> _What is being asked_: With pictures left out, retype exactly the lines from the one containing "For N99->D/L108->F, predicted" through the final line of the entries.

> _Supplied material_:
▶
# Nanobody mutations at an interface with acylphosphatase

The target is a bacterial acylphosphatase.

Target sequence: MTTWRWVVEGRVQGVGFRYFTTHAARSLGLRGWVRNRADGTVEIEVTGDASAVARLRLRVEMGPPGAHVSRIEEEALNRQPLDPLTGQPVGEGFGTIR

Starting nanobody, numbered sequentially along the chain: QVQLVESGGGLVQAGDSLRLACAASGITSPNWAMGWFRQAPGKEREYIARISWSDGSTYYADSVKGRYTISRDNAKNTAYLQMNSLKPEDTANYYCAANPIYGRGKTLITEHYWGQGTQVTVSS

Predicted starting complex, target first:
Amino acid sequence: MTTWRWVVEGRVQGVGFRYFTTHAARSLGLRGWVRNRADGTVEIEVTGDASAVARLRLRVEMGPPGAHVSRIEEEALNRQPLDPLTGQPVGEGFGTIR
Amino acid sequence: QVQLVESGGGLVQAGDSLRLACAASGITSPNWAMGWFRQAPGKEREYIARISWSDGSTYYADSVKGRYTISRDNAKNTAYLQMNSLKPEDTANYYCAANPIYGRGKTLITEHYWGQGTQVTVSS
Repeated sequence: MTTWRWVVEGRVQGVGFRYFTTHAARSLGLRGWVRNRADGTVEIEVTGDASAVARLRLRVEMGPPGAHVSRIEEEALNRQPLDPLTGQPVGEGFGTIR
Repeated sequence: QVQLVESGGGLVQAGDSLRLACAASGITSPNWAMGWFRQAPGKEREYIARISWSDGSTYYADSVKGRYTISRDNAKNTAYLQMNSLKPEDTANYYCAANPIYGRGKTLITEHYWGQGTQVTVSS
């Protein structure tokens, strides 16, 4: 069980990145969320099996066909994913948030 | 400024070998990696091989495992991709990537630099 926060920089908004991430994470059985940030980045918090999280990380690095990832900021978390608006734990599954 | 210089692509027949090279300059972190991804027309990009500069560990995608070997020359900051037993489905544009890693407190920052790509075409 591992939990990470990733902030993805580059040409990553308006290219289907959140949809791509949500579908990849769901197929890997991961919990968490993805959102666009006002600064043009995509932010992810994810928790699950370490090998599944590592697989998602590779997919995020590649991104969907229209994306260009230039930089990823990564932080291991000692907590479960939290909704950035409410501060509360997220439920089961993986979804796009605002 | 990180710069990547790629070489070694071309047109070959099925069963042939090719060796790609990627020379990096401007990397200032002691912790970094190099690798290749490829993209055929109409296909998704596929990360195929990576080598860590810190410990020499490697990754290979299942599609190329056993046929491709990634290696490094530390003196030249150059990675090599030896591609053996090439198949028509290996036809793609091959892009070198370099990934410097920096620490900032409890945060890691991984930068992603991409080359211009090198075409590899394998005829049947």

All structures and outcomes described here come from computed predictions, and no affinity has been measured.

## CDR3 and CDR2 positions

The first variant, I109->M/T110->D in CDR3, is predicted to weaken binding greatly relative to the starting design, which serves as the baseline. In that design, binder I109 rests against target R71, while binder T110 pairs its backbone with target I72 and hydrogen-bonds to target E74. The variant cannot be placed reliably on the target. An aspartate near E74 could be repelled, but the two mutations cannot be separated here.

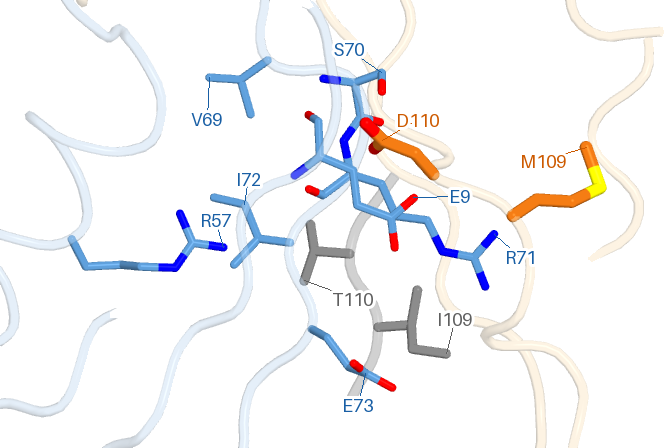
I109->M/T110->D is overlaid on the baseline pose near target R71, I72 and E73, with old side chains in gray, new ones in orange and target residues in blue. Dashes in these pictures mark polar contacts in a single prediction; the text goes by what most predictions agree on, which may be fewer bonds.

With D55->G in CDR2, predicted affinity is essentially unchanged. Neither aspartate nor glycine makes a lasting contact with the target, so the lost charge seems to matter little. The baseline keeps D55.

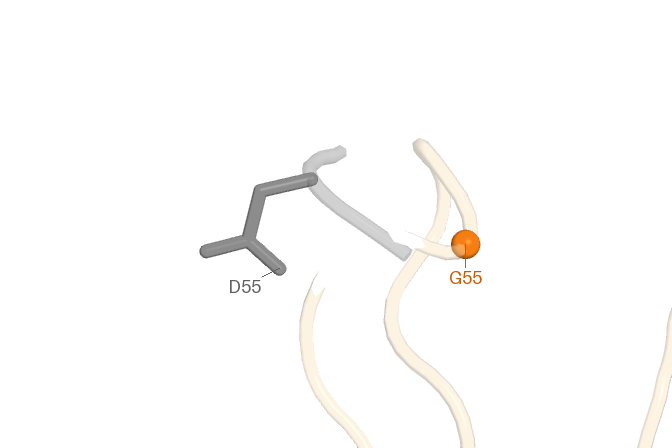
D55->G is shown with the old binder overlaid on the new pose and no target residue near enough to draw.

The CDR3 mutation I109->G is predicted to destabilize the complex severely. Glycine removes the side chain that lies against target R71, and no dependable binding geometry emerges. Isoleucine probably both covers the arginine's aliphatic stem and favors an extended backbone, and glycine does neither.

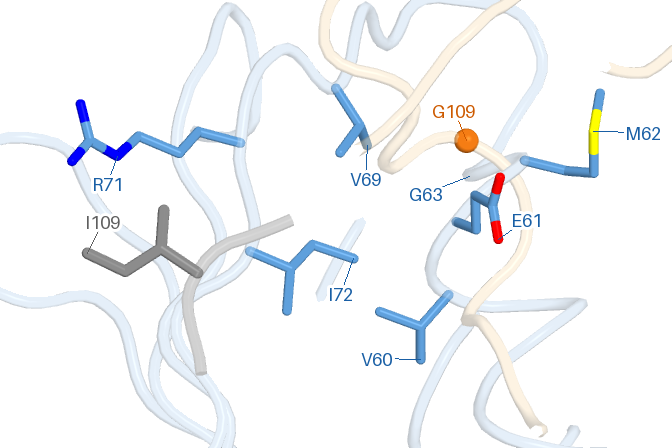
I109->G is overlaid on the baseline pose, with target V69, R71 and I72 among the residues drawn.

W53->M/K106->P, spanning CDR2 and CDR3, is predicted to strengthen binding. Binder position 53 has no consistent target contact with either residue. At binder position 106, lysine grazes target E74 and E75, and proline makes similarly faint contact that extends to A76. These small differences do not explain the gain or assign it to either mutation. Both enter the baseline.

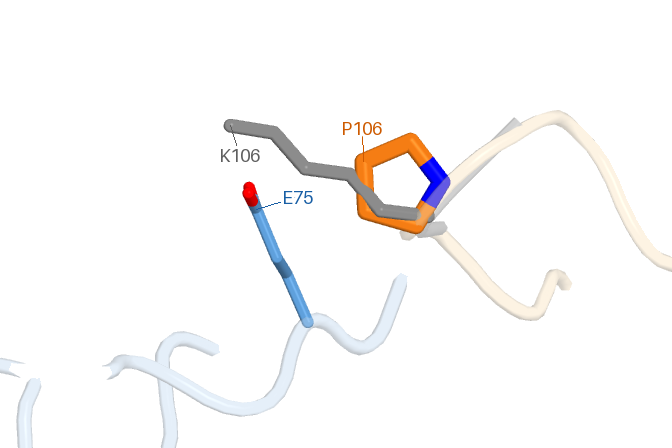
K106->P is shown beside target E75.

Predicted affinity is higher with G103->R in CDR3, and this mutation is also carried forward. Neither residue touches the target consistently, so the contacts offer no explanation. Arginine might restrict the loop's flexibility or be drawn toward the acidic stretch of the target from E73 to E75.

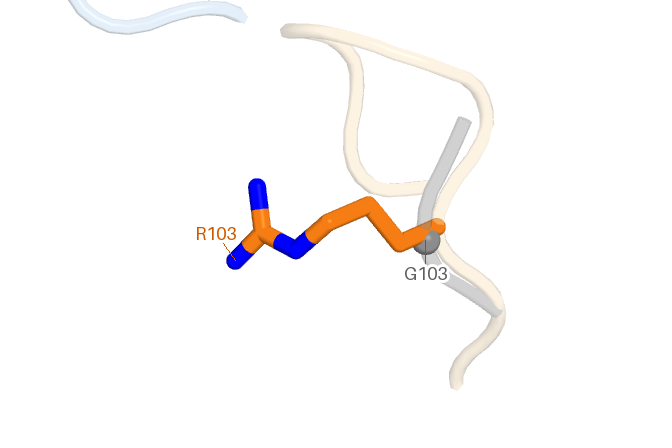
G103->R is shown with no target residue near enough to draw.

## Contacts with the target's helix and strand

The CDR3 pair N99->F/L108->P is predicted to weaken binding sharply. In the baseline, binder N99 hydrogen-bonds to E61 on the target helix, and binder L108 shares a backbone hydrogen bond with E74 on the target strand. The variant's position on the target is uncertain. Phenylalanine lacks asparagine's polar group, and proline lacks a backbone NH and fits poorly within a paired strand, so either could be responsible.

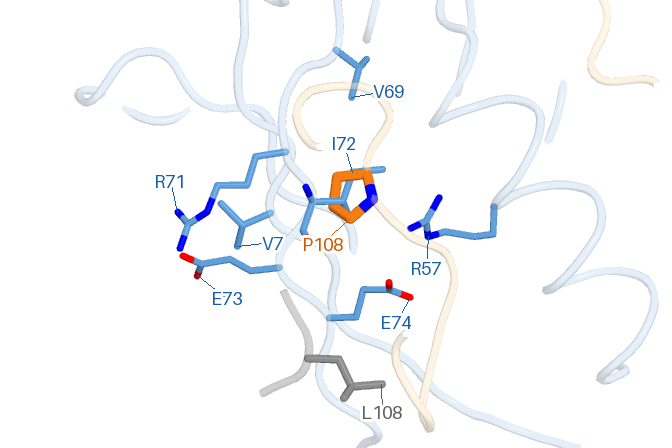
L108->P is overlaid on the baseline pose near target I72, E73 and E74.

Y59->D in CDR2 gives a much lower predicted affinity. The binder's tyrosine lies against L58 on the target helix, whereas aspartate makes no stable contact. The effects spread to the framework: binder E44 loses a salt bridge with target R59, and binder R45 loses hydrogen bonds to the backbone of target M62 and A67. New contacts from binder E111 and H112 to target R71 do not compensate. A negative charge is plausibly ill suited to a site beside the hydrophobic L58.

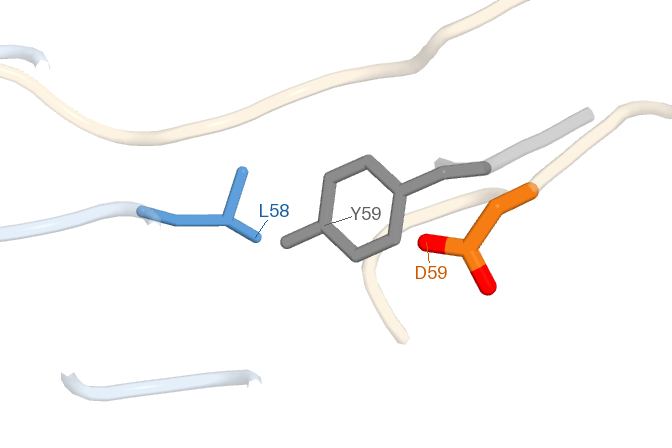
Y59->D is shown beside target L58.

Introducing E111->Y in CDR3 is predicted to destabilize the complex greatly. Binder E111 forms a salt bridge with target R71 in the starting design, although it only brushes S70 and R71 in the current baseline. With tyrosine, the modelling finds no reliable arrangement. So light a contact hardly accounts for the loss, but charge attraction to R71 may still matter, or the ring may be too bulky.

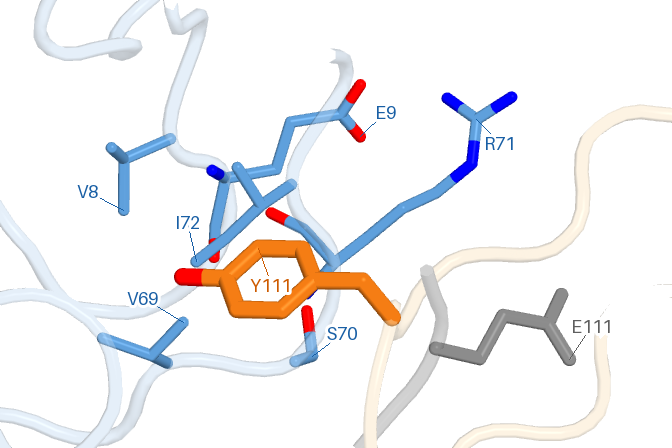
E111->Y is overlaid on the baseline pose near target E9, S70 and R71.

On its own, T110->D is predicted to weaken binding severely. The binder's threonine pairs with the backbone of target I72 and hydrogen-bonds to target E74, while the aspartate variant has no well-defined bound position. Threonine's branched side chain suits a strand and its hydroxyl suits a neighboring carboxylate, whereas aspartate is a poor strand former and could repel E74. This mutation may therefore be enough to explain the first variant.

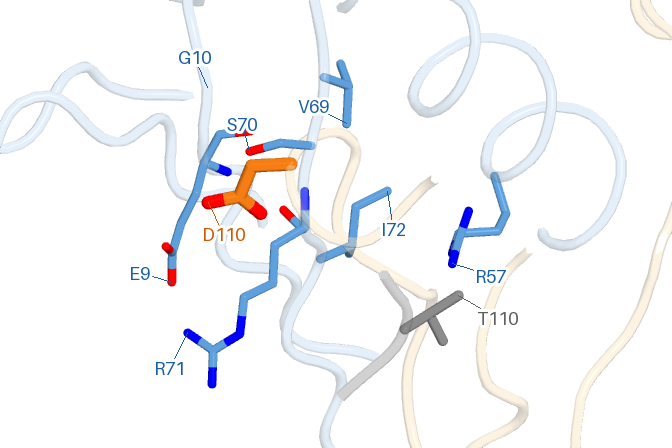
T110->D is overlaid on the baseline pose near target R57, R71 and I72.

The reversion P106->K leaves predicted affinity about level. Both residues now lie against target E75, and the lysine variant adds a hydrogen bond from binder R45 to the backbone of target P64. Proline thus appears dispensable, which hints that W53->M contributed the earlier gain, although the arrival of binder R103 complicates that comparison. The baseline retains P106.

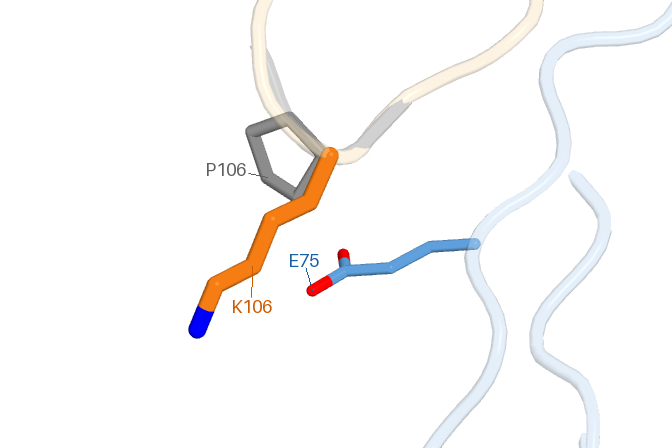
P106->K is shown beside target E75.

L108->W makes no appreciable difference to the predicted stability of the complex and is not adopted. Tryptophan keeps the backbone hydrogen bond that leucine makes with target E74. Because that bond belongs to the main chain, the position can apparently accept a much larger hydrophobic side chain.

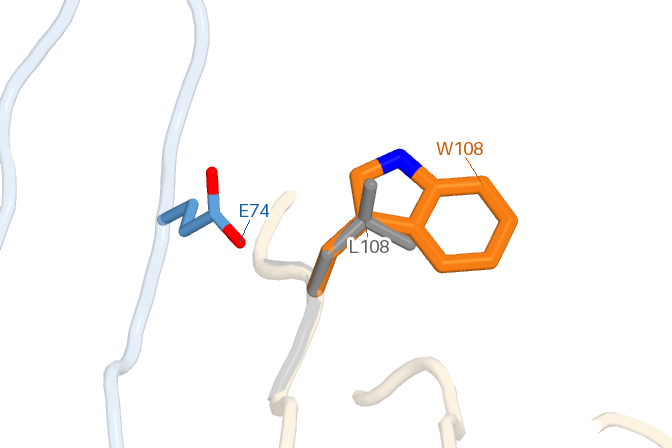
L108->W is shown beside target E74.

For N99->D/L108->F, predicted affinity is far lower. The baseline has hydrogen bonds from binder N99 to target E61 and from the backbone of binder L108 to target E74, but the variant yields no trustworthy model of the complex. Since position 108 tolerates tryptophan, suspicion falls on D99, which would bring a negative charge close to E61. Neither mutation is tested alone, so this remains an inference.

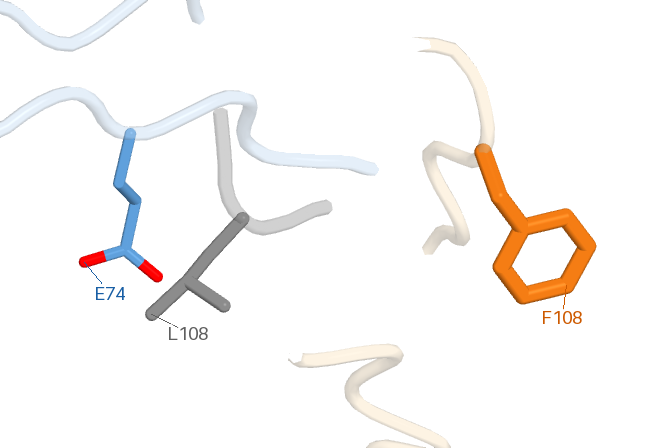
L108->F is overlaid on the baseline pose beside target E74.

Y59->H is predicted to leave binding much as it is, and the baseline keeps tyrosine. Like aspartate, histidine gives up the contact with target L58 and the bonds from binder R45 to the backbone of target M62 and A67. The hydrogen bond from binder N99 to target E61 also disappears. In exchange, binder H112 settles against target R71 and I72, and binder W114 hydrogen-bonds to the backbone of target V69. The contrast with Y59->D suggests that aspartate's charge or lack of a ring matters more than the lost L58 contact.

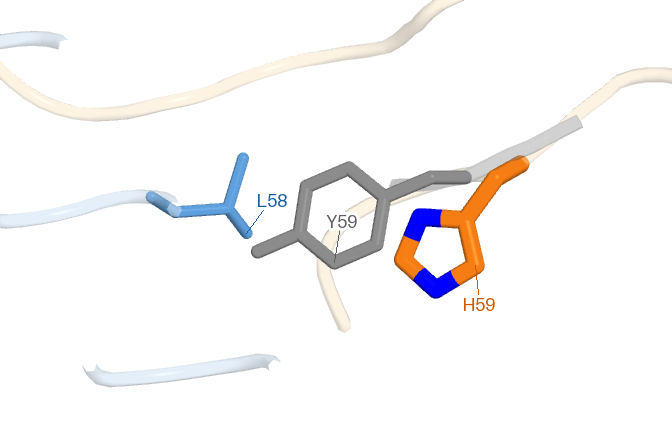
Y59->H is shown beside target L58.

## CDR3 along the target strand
◀
> _Output below_:
For N99->D/L108->F, predicted affinity is far lower. The baseline has hydrogen bonds from binder N99 to target E61 and from the backbone of binder L108 to target E74, but the variant yields no trustworthy model of the complex. Since position 108 tolerates tryptophan, suspicion falls on D99, which would bring a negative charge close to E61. Neither mutation is tested alone, so this remains an inference.

L108->F is overlaid on the baseline pose beside target E74.

Y59->H is predicted to leave binding much as it is, and the baseline keeps tyrosine. Like aspartate, histidine gives up the contact with target L58 and the bonds from binder R45 to the backbone of target M62 and A67. The hydrogen bond from binder N99 to target E61 also disappears. In exchange, binder H112 settles against target R71 and I72, and binder W114 hydrogen-bonds to the backbone of target V69. The contrast with Y59->D suggests that aspartate's charge or lack of a ring matters more than the lost L58 contact.

Y59->H is shown beside target L58.

## CDR3 along the target strand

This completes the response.